Interpretive Summary: Restoration efforts in the USA are becoming more numerous, comprehensive, and diverse. Riparian, rangeland, wetland, estuarine, watershed, prairie, and forest examples demonstrate how a diversity of ecosystems have sustained extensive modification through inadvertent and intentional anthropogenic change. Restoration efforts have had varying degrees of success, entail many different approaches, and demonstrate that much can be learned from both restoration successes and failures.

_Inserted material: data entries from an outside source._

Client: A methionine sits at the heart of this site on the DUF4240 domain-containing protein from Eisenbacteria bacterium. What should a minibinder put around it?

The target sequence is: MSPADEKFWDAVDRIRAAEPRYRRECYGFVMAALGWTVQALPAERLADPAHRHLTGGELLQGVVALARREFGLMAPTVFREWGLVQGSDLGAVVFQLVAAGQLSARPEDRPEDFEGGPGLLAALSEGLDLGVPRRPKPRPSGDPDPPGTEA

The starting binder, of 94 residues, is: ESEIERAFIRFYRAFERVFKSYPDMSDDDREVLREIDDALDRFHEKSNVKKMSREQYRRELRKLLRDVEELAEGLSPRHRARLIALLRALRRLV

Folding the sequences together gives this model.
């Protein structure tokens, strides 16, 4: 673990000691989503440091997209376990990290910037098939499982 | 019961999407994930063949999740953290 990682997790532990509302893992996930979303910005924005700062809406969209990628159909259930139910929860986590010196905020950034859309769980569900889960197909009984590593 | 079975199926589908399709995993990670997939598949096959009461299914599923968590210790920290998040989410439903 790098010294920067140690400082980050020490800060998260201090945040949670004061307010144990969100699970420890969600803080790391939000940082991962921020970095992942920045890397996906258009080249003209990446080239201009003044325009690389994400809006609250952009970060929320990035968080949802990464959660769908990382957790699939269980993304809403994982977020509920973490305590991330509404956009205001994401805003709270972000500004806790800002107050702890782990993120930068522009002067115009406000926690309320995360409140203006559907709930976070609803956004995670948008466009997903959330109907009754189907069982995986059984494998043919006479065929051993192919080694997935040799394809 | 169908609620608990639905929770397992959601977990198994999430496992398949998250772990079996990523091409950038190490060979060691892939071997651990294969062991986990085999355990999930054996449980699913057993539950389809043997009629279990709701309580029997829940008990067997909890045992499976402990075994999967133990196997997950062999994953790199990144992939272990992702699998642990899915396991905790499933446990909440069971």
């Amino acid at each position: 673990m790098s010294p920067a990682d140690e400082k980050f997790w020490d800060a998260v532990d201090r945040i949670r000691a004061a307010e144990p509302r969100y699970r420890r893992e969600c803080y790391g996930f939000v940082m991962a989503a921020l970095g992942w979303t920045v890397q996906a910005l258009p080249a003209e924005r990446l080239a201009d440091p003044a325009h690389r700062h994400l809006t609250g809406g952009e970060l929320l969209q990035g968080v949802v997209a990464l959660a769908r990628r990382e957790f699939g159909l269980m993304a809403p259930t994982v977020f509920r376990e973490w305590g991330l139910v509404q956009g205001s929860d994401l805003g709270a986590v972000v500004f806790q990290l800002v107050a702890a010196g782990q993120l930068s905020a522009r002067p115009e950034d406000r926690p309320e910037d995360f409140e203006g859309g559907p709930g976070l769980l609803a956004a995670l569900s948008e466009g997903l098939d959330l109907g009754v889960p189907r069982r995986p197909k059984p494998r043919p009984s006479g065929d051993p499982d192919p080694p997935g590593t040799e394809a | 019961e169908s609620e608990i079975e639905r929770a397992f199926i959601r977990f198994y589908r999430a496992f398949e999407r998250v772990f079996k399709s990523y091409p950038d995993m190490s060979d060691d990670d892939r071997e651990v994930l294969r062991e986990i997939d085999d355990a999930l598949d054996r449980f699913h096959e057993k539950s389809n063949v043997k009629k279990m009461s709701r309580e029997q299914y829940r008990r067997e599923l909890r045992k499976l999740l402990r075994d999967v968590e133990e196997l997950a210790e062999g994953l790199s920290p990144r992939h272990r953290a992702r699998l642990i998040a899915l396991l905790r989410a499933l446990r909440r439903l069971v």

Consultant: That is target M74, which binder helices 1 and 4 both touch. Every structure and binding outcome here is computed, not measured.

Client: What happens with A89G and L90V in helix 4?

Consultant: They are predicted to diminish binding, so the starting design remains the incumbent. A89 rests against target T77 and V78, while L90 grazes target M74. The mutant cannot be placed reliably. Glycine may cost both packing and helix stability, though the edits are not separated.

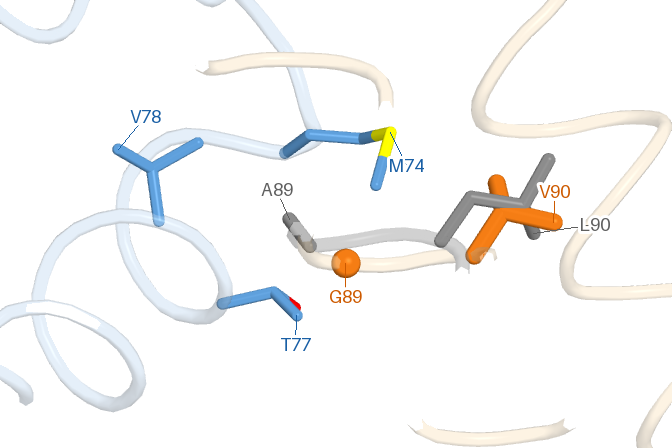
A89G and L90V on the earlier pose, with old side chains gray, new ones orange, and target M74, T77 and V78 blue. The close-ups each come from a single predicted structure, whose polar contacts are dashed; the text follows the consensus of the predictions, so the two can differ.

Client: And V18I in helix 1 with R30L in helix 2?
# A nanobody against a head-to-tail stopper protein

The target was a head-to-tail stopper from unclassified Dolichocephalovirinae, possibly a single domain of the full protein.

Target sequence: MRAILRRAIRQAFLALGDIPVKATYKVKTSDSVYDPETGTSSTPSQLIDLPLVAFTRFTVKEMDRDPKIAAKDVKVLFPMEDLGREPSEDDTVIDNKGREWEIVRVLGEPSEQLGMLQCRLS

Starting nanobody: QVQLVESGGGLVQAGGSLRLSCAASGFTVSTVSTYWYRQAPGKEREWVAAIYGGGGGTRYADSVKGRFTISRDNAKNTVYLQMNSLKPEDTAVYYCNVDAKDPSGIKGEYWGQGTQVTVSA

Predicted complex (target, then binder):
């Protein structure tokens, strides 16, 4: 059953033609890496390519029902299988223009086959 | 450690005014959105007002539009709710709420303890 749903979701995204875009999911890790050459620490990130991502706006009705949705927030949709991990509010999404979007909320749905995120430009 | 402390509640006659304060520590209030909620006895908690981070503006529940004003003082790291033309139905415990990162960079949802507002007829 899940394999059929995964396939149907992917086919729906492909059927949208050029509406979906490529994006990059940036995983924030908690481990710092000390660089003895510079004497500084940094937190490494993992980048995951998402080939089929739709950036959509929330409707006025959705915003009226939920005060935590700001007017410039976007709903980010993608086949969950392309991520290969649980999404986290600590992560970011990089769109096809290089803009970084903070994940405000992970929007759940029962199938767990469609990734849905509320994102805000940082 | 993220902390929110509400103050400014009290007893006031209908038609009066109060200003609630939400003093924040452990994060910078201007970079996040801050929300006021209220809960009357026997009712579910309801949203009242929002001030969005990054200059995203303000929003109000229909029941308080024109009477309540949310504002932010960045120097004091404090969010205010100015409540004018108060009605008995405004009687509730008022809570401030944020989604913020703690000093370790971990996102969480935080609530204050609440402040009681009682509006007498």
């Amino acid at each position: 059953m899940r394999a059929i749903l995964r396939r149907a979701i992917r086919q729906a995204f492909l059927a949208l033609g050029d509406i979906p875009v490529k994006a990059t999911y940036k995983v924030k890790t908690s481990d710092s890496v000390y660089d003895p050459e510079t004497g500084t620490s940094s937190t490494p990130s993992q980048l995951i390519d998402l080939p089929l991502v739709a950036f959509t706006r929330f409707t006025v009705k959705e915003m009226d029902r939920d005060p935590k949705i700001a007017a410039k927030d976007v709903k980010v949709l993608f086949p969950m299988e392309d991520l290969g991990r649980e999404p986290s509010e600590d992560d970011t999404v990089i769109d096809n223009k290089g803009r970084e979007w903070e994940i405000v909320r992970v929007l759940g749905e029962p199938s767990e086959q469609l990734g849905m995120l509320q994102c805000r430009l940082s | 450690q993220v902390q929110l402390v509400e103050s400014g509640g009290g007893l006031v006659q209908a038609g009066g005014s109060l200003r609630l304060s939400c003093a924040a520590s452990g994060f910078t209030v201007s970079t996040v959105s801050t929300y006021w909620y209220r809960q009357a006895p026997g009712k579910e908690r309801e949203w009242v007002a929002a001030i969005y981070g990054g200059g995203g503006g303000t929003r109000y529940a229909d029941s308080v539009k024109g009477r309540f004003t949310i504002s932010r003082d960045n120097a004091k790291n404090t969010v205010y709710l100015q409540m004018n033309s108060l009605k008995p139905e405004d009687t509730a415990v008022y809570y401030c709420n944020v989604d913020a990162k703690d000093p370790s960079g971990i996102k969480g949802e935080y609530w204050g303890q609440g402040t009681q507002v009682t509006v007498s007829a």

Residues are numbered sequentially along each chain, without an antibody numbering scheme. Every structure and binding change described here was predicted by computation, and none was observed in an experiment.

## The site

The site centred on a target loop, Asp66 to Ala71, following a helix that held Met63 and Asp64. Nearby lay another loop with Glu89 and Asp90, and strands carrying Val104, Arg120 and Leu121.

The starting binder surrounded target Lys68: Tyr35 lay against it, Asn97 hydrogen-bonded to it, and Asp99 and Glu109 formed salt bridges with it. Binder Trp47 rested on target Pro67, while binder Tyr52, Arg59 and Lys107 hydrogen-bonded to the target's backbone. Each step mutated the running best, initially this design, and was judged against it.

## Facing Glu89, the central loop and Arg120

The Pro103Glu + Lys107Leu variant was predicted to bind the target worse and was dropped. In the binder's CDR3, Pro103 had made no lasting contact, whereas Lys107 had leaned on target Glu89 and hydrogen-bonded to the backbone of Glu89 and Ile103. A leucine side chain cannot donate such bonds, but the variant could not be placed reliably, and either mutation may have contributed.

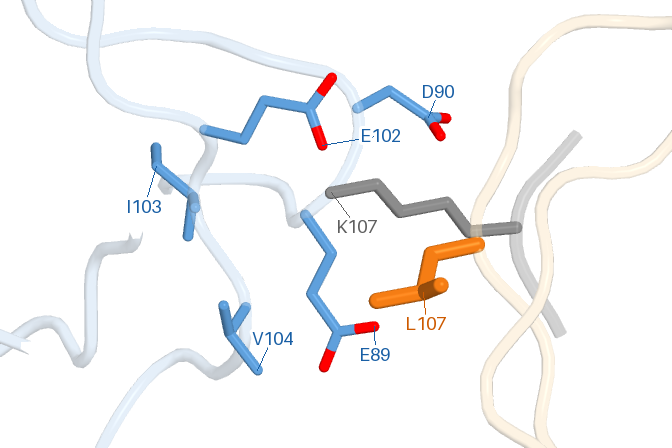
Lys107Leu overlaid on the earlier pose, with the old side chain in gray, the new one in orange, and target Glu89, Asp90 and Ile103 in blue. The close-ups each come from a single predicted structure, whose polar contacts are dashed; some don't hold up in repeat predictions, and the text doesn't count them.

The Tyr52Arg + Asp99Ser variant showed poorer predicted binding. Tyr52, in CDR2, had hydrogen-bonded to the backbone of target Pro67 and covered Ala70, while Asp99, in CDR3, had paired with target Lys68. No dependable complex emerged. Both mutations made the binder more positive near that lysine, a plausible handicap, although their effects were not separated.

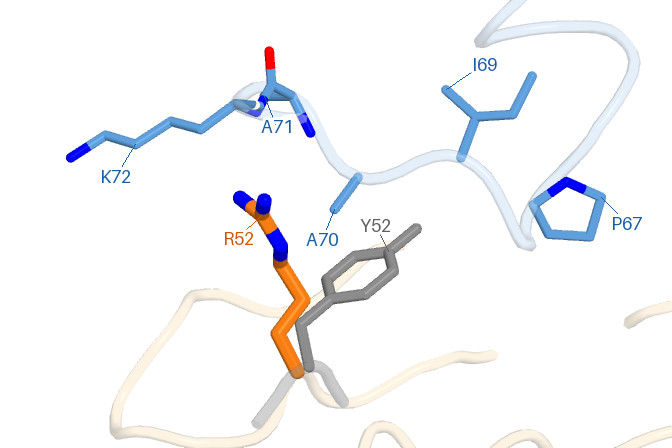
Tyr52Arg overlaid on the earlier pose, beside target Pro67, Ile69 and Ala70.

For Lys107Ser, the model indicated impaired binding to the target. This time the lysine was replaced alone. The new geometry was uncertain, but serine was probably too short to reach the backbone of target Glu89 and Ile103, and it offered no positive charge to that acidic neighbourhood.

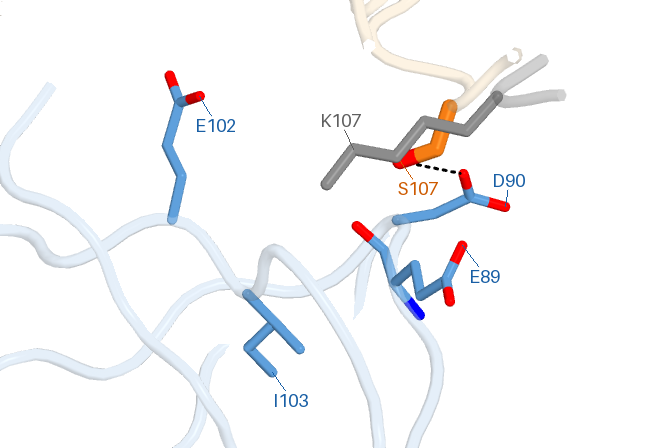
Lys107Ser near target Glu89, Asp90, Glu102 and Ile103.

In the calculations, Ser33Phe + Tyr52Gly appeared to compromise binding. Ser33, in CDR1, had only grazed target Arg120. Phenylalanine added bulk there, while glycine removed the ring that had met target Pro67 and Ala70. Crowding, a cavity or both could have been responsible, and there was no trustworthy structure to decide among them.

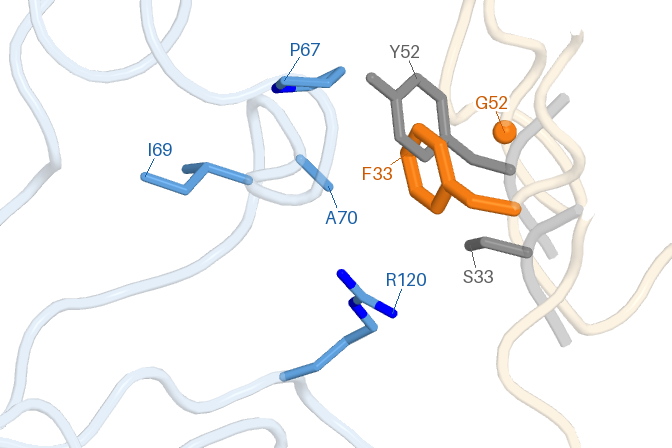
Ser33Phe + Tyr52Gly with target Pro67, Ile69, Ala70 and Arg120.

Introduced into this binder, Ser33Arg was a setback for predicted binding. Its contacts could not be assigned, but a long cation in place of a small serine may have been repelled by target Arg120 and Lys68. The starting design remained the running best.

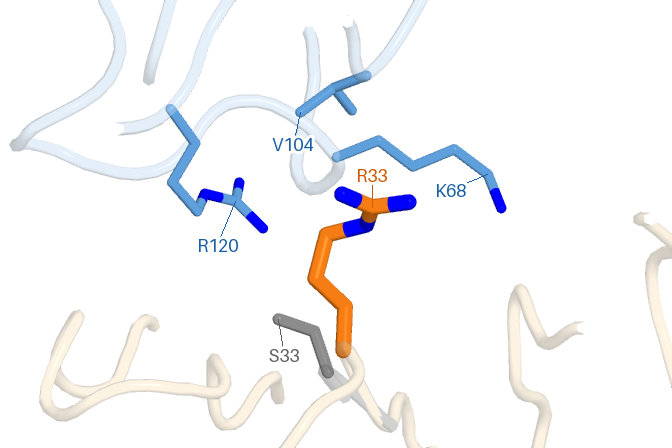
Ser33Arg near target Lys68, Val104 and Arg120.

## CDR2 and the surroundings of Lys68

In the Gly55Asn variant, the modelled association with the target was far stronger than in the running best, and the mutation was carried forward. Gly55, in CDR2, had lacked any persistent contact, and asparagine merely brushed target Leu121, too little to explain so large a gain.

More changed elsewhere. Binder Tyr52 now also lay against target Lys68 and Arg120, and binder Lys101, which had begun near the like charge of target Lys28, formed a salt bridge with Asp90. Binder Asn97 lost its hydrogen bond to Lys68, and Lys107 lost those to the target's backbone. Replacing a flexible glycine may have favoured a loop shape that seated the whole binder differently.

Technical Abstract: Ecological restoration in the United States is growing in terms of the number, size, and diversity of projects. Such efforts are intended to ameliorate past environmental damage and to restore functioning ecosystems that deliver desired levels of ecosystem services. For ten current restoration scenarios across the continental United States, this paper details 1) the impacts of the original disturbance and compounding secondary issues that compel restoration, 2) the corrective practices applied to effect restoration goals, and 3) the prospects for recovery of charismatic or protected species and ecosystem services. Ecosystem-altering impacts include flood control (Kissimmee River), flood control and navigation (Atchafalaya Basin), damming for water storage (arid Southwest) or hydroelectric power (Elwha River), logging and fire suppression (longleaf pine forest), plant invasions that decrease fire-return intervals (Great Basin, Mojave Desert), nutrient and sediment loading of watersheds (Chesapeake Bay, Mississippi River delta), conversion of land to agriculture (tallgrass prairie), and a warming climate (aspen forest). Animal species targeted for recovery include the greater sage-grouse (Great Basin), the red-cockaded woodpecker (longleaf pine forest), the southwestern willow flycatcher (arid Southwest), the desert tortoise (Mojave Desert), eight salmonid fish (Elwha River), and blue crab and eastern oyster (Chesapeake Bay). Iconic woody plant species that have been diminished include big sagebrush (Great Basin), which originally was removed intentionally and is now being lost due to wildfire; longleaf pine, which was logged and continues to be lost due to wildfire resulting from a history of the suppression, and quaking aspen, which suffers from decline due to a host of biotic and abiotic factors believed to be related to climate change.